Write out, word for word and with no pictures, each line below from the one containing "Problem: Is R22Y+M60Q" through the one containing "R58V is shown with target E55, A58 and E59.", both included, and no other line.

======== Excerpted data

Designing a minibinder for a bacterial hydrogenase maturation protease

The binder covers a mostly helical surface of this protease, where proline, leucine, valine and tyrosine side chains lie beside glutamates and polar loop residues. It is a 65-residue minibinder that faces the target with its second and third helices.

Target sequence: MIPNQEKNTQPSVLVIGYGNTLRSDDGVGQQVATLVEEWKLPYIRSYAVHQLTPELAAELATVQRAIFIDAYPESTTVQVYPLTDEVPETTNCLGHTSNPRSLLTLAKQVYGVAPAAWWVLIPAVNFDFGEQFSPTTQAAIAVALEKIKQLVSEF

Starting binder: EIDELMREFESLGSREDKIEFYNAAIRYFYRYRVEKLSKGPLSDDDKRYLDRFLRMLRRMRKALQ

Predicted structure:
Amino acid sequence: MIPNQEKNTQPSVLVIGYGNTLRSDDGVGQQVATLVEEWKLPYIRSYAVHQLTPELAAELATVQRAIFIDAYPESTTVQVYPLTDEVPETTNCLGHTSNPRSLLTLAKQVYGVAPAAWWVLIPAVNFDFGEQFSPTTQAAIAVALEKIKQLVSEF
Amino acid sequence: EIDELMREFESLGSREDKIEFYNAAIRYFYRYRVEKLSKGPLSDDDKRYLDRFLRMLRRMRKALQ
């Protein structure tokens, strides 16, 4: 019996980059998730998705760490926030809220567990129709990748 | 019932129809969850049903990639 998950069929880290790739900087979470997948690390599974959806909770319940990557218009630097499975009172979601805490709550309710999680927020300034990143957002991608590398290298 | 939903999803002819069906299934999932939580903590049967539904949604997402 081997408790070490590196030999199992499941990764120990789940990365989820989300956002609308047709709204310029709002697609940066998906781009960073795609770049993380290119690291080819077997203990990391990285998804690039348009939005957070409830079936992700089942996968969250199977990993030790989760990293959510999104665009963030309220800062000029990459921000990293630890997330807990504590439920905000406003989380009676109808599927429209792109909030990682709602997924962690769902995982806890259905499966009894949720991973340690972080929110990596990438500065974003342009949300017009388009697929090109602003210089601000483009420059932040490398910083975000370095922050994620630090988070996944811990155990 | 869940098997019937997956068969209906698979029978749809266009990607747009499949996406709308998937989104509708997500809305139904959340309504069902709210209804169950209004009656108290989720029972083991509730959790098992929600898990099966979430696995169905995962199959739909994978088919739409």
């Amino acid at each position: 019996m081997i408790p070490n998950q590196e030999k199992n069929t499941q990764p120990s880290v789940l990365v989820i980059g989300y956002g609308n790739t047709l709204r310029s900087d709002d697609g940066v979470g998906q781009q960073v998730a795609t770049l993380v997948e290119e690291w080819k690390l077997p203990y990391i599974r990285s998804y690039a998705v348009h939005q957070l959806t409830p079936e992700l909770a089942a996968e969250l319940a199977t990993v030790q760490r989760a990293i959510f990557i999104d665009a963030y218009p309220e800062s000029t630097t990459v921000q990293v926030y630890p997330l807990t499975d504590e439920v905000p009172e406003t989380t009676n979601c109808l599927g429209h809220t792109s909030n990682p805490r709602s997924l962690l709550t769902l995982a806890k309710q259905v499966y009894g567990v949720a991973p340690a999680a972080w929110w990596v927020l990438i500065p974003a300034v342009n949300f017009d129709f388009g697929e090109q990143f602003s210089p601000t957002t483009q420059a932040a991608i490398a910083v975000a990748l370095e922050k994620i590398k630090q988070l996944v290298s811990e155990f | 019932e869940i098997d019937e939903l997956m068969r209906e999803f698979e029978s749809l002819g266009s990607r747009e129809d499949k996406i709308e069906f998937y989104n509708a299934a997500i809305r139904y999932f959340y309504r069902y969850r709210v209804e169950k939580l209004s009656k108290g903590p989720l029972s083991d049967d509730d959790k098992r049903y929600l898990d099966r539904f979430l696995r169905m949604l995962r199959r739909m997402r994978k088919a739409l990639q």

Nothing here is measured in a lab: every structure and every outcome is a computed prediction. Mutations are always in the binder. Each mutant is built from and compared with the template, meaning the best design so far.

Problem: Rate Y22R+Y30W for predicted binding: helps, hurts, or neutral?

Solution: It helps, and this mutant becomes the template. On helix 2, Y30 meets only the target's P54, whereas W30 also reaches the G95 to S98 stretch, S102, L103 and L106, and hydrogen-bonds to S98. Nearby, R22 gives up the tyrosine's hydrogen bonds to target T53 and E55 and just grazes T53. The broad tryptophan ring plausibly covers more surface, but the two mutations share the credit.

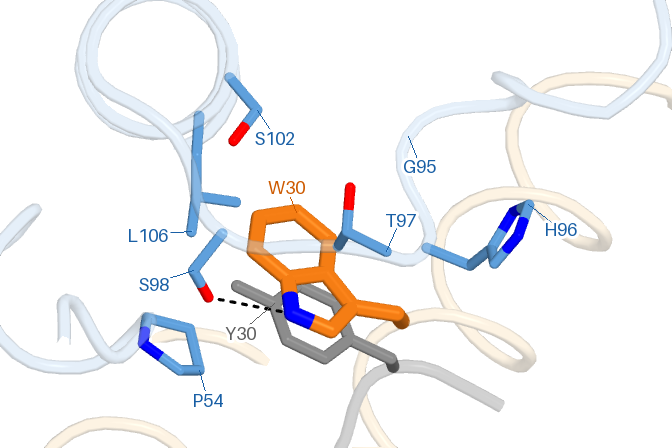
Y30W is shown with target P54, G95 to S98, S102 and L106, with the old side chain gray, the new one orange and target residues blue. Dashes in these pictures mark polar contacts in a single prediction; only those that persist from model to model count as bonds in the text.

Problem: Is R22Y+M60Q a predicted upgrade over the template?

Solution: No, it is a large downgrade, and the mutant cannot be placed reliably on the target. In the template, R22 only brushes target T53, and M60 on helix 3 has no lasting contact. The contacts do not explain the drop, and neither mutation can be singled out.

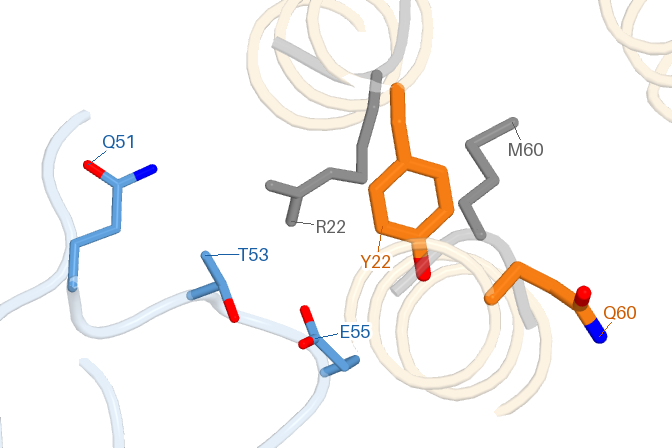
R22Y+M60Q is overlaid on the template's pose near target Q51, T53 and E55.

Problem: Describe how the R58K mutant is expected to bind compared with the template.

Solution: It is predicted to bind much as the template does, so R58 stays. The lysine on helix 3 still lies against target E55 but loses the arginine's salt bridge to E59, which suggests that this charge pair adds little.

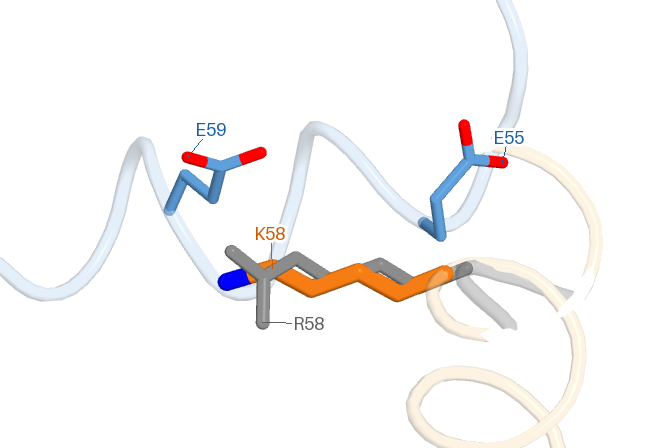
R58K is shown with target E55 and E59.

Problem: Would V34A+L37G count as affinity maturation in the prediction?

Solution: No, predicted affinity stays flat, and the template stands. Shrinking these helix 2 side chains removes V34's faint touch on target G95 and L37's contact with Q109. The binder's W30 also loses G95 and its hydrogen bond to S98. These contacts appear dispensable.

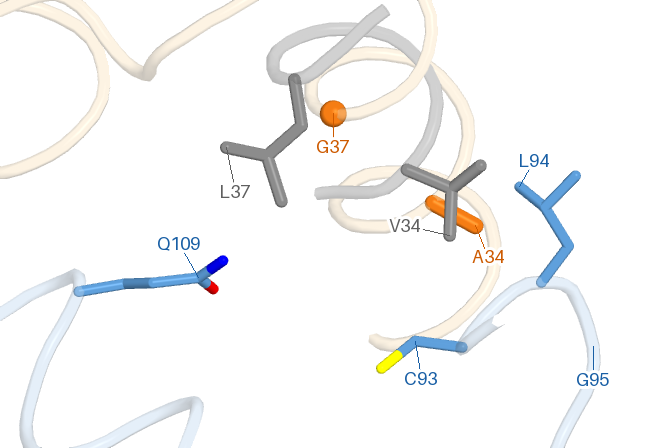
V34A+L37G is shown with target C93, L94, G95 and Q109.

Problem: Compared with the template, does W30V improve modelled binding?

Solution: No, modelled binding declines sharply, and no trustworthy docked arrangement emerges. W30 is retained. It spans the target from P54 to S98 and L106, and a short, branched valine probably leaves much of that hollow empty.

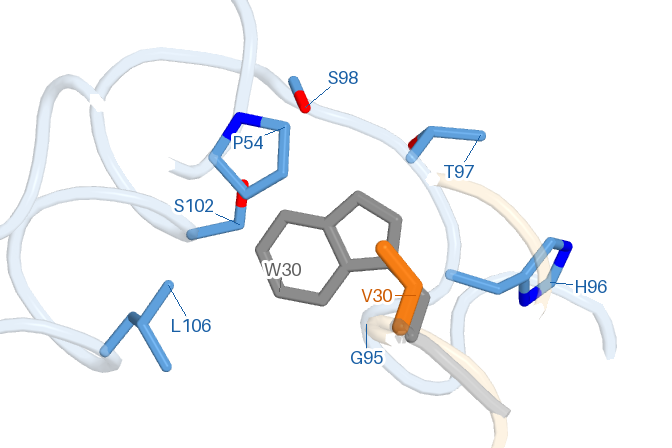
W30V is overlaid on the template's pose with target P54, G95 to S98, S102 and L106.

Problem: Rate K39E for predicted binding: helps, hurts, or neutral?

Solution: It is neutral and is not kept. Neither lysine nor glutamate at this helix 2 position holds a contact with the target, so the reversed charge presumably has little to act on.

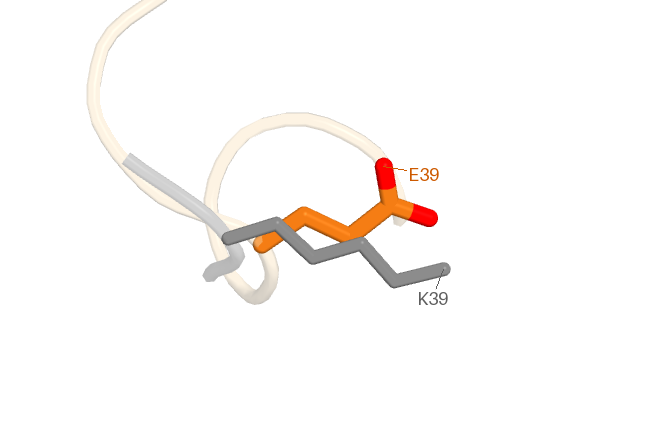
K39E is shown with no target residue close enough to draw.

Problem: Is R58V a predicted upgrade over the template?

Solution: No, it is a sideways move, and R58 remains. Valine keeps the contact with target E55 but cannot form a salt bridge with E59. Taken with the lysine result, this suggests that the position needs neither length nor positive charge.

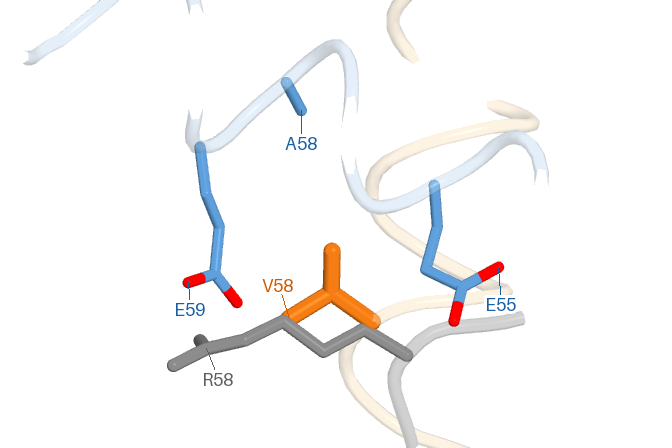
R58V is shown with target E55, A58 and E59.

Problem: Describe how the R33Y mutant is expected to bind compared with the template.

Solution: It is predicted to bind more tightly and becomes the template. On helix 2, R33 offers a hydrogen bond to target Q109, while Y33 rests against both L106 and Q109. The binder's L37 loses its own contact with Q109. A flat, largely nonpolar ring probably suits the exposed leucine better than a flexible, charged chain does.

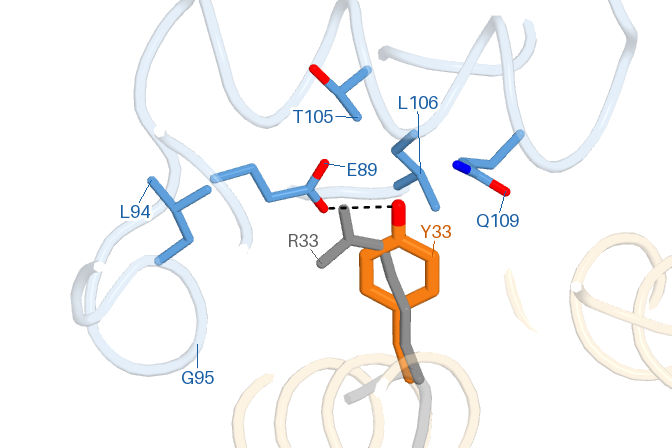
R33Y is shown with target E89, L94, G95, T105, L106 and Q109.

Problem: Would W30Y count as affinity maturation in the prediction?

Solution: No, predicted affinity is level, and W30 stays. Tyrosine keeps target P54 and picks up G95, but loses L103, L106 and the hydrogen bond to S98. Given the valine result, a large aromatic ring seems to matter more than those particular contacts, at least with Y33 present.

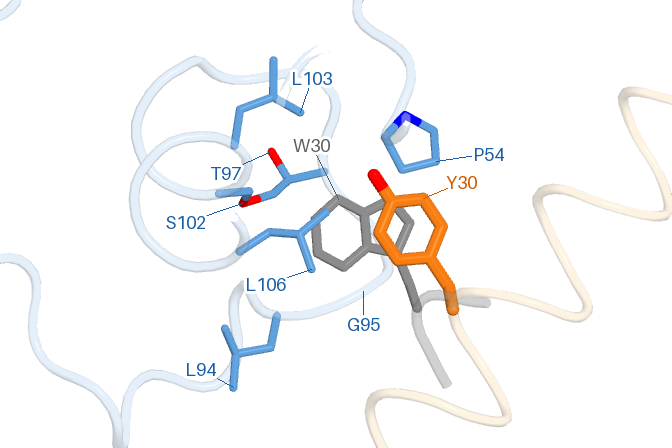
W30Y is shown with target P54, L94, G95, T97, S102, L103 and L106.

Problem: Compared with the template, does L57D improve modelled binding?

================

Response area -
Problem: Is R22Y+M60Q a predicted upgrade over the template?

Solution: No, it is a large downgrade, and the mutant cannot be placed reliably on the target. In the template, R22 only brushes target T53, and M60 on helix 3 has no lasting contact. The contacts do not explain the drop, and neither mutation can be singled out.

R22Y+M60Q is overlaid on the template's pose near target Q51, T53 and E55.

Problem: Describe how the R58K mutant is expected to bind compared with the template.

Solution: It is predicted to bind much as the template does, so R58 stays. The lysine on helix 3 still lies against target E55 but loses the arginine's salt bridge to E59, which suggests that this charge pair adds little.

R58K is shown with target E55 and E59.

Problem: Would V34A+L37G count as affinity maturation in the prediction?

Solution: No, predicted affinity stays flat, and the template stands. Shrinking these helix 2 side chains removes V34's faint touch on target G95 and L37's contact with Q109. The binder's W30 also loses G95 and its hydrogen bond to S98. These contacts appear dispensable.

V34A+L37G is shown with target C93, L94, G95 and Q109.

Problem: Compared with the template, does W30V improve modelled binding?

Solution: No, modelled binding declines sharply, and no trustworthy docked arrangement emerges. W30 is retained. It spans the target from P54 to S98 and L106, and a short, branched valine probably leaves much of that hollow empty.

W30V is overlaid on the template's pose with target P54, G95 to S98, S102 and L106.

Problem: Rate K39E for predicted binding: helps, hurts, or neutral?

Solution: It is neutral and is not kept. Neither lysine nor glutamate at this helix 2 position holds a contact with the target, so the reversed charge presumably has little to act on.

K39E is shown with no target residue close enough to draw.

Problem: Is R58V a predicted upgrade over the template?

Solution: No, it is a sideways move, and R58 remains. Valine keeps the contact with target E55 but cannot form a salt bridge with E59. Taken with the lysine result, this suggests that the position needs neither length nor positive charge.

R58V is shown with target E55, A58 and E59.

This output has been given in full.